Thailand votes for an uncertain future

It’s not being painted that way in the media – and certainly not in the Thai media, under the watchful eye of military censorship – but Sunday’s constitutional referendum in Thailand was rather a slap in the face for the military government, in power since a coup in May 2014.

The headline result is that the new constitution, which will allow a heavy military influence over the transition to civilian government, was approved with a “yes” vote of 61.4%. In normal circumstances, that would be a resounding victory. But considering that campaigning for a “no” vote was effectively illegal, the fact that almost 40% voted against the constitution anyway is quite remarkable.

Other coup leaders have done a much more thorough job of pushing through their preferred constitutional arrangements. After the military seized power in Egypt, for example, they had a new constitution approved with a striking 98.1% of the vote.

When only one side is allowed to be heard, its opponents often express their dissent by boycotting the vote.
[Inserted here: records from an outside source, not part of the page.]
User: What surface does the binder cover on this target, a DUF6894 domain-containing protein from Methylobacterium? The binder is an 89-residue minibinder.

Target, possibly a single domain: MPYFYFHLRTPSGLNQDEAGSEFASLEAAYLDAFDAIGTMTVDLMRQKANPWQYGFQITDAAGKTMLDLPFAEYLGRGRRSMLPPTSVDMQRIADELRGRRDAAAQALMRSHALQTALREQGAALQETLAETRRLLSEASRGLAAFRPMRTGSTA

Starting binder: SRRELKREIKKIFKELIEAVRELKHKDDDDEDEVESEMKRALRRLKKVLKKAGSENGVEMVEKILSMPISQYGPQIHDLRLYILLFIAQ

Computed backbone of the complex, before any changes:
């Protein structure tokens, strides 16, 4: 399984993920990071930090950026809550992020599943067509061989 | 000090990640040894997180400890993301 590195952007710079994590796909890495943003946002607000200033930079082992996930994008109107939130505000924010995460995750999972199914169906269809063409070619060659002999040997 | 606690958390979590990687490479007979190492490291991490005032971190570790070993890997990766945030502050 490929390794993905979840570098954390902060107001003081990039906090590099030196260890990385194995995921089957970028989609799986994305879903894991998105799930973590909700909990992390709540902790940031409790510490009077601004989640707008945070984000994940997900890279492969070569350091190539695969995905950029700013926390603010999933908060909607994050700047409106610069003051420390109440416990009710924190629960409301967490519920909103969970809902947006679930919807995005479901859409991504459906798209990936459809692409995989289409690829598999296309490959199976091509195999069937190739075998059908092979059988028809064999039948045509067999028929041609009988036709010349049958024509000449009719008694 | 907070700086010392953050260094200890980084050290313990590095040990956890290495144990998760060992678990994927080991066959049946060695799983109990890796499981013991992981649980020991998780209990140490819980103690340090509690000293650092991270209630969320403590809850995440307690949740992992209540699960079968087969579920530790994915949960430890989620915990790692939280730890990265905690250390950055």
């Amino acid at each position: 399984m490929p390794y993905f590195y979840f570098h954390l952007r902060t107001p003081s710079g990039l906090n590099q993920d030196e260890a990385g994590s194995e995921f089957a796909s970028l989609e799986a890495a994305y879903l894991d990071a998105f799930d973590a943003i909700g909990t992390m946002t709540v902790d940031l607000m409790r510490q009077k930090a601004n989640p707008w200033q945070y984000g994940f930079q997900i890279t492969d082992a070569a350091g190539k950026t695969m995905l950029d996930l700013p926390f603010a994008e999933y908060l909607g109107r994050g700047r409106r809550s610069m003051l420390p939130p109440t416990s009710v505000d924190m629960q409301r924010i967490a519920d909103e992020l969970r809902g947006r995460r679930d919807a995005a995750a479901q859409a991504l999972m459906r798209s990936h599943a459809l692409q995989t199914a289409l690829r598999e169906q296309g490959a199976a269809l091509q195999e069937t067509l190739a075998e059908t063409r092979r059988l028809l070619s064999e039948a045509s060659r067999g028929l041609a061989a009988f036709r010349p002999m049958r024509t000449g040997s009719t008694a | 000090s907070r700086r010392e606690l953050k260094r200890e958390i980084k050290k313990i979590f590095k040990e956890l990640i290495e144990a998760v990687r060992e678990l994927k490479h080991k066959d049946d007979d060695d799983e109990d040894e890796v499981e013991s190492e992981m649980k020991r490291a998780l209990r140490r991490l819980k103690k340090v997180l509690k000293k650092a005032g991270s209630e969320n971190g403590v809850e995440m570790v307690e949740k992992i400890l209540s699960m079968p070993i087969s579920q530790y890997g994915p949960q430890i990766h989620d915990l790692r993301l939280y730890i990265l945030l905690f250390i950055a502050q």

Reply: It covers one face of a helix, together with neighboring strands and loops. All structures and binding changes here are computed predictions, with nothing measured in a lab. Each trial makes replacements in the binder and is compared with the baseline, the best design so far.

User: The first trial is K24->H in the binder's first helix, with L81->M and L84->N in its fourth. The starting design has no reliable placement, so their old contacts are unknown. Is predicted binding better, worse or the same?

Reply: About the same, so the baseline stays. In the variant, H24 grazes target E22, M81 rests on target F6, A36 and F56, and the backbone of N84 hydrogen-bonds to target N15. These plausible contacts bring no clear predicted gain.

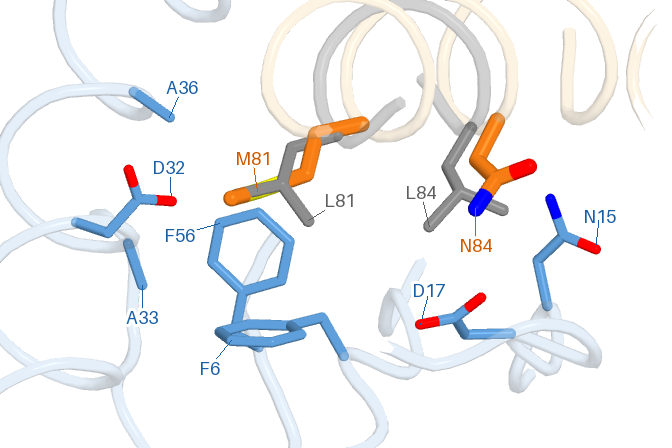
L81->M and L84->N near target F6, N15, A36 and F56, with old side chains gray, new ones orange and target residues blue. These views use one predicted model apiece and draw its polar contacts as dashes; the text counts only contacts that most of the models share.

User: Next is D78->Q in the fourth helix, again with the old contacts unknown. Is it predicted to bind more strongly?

Turnout in the Egyptian referendum was only 38.6%. But it was nothing stunning in Thailand either, with 58% going to the polls (in the last contested election, in 2011, it was 75%). The “yes” vote therefore represents only about 35% of the voting-age population.

So as mandates go, the generals have a pretty thin one.
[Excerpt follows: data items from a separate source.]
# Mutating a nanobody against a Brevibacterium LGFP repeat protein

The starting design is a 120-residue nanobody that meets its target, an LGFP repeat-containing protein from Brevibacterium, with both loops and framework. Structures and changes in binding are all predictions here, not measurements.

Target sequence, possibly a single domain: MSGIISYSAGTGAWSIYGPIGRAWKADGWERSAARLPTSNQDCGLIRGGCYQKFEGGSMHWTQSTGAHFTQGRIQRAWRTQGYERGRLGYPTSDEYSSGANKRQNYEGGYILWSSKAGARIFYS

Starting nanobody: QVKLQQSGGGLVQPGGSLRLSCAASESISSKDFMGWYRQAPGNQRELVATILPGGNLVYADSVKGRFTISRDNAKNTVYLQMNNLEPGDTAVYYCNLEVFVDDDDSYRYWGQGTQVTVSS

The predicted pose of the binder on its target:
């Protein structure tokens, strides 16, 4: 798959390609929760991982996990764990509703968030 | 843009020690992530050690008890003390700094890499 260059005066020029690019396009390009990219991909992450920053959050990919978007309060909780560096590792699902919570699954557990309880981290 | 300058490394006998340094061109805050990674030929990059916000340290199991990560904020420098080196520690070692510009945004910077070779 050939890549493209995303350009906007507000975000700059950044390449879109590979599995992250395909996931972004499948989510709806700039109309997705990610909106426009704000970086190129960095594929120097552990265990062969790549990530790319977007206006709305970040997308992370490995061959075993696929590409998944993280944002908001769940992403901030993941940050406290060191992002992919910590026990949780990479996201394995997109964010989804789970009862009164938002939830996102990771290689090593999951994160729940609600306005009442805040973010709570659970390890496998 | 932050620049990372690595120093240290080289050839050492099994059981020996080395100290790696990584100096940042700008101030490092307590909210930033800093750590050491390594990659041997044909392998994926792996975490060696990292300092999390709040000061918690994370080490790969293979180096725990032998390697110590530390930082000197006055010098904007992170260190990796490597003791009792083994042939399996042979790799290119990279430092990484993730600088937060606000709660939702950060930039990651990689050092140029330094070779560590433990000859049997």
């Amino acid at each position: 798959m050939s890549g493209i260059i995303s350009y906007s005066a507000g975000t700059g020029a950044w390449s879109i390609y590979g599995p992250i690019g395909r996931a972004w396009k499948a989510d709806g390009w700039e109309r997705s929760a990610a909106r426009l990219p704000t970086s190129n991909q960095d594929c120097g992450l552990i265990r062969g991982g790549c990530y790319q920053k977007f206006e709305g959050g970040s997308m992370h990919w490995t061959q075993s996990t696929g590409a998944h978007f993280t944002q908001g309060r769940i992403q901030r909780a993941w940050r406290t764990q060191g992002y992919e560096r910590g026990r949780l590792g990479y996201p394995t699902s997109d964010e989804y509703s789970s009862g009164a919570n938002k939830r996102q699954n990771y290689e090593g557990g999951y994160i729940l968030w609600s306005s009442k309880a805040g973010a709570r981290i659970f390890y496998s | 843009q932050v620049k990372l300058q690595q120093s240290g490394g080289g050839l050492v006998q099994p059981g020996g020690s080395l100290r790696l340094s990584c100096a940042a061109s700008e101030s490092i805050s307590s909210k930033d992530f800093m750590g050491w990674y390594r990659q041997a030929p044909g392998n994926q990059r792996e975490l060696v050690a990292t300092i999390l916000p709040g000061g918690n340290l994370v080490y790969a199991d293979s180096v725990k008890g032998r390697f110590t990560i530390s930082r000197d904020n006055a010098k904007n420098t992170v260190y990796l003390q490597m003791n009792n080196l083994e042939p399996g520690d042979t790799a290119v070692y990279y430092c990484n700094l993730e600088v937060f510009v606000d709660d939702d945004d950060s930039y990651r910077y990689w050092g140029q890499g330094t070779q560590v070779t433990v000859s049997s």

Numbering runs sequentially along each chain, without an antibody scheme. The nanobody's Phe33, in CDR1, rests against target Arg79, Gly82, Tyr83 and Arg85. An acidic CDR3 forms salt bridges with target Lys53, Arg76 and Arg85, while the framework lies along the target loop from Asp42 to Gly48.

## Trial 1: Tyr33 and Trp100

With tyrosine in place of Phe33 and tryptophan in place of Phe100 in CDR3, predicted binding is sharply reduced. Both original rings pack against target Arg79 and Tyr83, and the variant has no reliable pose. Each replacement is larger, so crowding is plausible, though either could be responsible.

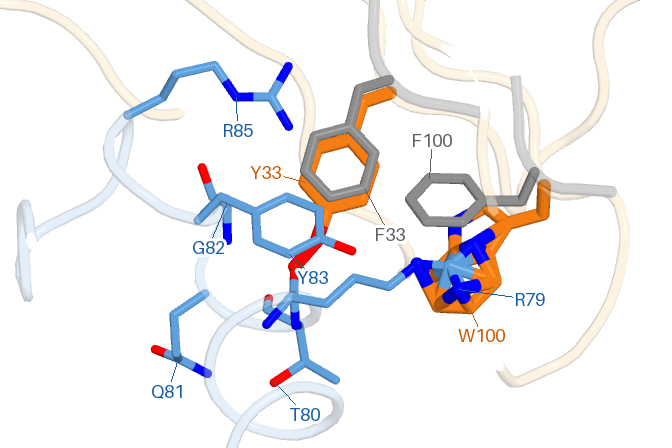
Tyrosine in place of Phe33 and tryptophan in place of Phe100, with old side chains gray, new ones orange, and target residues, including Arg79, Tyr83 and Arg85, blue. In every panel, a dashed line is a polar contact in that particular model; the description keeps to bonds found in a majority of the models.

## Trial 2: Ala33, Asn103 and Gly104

That’s all the more striking in view of the fact that there was no way of telling what the consequences a “no” vote would have been. Compare the 1988 referendum in Chile that ended General Pinochet’s rule: although there was no certainty he would abide by the result (to his credit, he did), at least it was clear that a “no” was supposed to lead to the restoration of democracy.

There was no such confidence in Thailand, where rejection of the constitution would have just sent the generals back the drawing board to come up with a new plan to perpetuate their rule. Many opponents of the military must have felt that at least a flawed transition to democracy was better than none at all.
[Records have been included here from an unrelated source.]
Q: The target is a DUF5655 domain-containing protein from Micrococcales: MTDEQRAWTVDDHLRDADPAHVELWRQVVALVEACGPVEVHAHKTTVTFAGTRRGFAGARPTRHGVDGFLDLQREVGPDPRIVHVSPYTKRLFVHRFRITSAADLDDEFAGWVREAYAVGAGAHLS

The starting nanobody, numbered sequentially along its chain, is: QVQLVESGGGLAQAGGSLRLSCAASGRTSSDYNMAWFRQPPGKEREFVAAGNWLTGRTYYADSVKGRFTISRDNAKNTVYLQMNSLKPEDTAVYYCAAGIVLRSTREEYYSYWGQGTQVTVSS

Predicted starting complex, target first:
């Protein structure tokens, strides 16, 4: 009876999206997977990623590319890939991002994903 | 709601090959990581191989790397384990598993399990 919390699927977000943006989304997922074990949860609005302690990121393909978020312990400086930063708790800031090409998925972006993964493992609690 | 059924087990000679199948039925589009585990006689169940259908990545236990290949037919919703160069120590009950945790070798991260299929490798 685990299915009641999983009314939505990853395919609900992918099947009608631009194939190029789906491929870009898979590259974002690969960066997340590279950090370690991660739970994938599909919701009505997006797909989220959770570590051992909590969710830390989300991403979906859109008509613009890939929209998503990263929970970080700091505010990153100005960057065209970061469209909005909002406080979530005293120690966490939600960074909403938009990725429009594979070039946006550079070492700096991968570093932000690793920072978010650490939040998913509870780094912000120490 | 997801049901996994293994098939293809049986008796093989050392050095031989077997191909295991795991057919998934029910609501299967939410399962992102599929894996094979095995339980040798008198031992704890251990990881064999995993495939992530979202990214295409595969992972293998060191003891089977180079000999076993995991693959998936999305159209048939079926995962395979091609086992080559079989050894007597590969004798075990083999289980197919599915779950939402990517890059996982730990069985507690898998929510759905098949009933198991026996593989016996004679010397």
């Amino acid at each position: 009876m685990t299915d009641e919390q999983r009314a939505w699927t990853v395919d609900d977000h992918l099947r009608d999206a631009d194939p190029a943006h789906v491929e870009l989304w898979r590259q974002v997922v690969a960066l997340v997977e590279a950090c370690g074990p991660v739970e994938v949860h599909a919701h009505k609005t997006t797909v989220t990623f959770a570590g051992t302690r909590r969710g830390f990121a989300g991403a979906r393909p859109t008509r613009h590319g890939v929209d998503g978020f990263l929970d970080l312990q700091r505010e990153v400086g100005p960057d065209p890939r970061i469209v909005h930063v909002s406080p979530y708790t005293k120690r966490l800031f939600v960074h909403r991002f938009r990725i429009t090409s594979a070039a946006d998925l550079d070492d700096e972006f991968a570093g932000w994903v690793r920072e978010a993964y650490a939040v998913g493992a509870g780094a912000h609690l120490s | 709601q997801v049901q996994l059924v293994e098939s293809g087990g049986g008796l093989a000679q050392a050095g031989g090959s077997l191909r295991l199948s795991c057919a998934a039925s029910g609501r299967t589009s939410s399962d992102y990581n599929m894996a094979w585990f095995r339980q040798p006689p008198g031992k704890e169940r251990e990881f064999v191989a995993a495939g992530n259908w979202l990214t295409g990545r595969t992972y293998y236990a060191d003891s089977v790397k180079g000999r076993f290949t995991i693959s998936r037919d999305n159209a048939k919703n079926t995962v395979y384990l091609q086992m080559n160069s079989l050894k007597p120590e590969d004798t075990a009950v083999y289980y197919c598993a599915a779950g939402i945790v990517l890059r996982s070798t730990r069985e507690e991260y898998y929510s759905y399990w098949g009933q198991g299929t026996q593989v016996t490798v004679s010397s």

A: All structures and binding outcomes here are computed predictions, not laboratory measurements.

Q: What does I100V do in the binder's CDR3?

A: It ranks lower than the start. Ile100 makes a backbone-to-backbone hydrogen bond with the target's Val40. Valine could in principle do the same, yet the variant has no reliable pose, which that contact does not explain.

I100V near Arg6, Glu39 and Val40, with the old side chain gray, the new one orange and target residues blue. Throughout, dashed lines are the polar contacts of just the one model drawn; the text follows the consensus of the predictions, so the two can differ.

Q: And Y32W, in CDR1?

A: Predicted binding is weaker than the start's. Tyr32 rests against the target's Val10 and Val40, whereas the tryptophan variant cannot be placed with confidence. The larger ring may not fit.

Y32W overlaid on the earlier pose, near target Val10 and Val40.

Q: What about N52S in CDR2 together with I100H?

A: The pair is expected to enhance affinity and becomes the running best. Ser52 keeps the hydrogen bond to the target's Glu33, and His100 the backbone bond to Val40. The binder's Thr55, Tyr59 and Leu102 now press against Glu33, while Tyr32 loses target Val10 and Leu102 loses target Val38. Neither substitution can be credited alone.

The pattern of the result would be no surprise to anyone who has followed Thai politics in recent years. The “no” vote was strong in the north of the country, the heartland of the deposed Pheu Thai party and its exiled leader, Thaksin Shinawatra. In the north-east “no” actually had a majority, with 51.4%. In the centre and in Bangkok, around 30% voted “no”; only in the affluent south, where support for Thaksin is always weak, did the “yes” vote reach 75%.

But the referendum campaign, such as it was, has at least shown some common ground among the civilian politicians. Former prime minister Abhisit Vejjajiva, whose somewhat mis-named Democrat Party supported the 2014 coup, argued for a “no” vote, putting him for once alongside the woman who defeated him in 2011, Thaksin’s sister Yingluck Shinawatra.

With elections promised for next year, what Thailand really needs is for that momentary agreement to be transformed into more lasting co-operation in the interests of democracy. If the civilians instead go back to fighting one another, the Thai military will be the only winner.